[Records from a data collection]
╭──
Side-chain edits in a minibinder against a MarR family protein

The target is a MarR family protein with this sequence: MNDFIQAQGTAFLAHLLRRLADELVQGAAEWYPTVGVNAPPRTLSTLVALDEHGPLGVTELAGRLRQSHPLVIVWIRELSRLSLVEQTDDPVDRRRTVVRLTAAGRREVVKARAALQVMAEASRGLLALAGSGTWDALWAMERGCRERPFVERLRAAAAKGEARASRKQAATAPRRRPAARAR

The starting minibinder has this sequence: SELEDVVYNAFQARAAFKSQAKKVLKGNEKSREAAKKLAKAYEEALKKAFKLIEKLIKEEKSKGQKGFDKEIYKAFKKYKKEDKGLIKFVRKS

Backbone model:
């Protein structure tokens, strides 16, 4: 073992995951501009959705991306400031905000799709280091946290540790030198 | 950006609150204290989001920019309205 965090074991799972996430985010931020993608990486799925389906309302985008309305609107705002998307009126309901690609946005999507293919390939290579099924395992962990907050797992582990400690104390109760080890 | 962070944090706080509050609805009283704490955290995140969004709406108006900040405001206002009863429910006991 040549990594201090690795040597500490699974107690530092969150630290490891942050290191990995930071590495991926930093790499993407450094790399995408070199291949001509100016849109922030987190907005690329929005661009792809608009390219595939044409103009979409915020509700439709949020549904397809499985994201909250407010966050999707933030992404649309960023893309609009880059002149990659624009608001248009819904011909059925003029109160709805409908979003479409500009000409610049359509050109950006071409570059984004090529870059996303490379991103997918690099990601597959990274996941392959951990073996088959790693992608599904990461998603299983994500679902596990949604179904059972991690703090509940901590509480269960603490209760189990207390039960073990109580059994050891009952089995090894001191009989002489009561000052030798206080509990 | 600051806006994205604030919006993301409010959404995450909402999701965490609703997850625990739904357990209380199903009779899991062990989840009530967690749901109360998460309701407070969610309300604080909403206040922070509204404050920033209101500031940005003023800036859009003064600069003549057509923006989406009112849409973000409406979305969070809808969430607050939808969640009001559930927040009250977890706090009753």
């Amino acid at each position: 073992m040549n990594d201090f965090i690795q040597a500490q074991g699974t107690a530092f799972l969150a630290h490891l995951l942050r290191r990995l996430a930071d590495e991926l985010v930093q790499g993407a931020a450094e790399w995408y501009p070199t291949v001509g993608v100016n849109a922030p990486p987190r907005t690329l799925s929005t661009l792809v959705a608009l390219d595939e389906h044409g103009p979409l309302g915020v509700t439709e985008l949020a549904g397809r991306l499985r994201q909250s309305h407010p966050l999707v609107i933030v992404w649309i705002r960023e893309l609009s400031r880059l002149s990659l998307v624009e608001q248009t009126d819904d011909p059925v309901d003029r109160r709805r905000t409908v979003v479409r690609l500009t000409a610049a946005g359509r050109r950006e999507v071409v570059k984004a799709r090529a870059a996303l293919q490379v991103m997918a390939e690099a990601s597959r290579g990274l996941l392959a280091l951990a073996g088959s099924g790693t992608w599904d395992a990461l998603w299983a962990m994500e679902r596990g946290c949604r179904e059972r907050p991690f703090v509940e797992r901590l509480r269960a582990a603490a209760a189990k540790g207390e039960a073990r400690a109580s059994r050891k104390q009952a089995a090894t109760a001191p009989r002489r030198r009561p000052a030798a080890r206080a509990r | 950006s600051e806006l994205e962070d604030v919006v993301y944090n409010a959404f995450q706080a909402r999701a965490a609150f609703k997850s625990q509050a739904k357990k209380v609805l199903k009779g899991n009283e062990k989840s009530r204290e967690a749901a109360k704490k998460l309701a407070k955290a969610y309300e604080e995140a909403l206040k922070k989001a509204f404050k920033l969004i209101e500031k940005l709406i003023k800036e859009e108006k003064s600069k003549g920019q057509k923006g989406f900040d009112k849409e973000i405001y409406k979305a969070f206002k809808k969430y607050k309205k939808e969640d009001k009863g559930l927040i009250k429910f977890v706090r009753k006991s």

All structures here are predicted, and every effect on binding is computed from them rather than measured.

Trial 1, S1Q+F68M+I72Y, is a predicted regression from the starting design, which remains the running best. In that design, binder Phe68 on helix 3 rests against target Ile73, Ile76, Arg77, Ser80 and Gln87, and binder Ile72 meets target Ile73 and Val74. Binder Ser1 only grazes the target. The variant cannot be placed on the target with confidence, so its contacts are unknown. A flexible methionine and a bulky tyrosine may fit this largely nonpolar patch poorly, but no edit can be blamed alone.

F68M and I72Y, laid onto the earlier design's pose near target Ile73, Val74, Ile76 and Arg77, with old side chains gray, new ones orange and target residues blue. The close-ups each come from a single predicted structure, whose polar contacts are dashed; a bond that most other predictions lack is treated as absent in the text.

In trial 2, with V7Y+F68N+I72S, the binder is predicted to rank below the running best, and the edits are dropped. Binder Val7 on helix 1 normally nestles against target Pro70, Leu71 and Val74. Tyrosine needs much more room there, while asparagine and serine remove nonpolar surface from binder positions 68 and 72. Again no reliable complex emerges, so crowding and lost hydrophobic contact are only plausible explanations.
╰──
• WHAT YOU ARE ASKED TO DO: Lines with the word "design" in them should be copied from the preceding records.

• RESPONSE:
Trial 1, S1Q+F68M+I72Y, is a predicted regression from the starting design, which remains the running best. In that design, binder Phe68 on helix 3 rests against target Ile73, Ile76, Arg77, Ser80 and Gln87, and binder Ile72 meets target Ile73 and Val74. Binder Ser1 only grazes the target. The variant cannot be placed on the target with confidence, so its contacts are unknown. A flexible methionine and a bulky tyrosine may fit this largely nonpolar patch poorly, but no edit can be blamed alone.
F68M and I72Y, laid onto the earlier design's pose near target Ile73, Val74, Ile76 and Arg77, with old side chains gray, new ones orange and target residues blue. The close-ups each come from a single predicted structure, whose polar contacts are dashed; a bond that most other predictions lack is treated as absent in the text.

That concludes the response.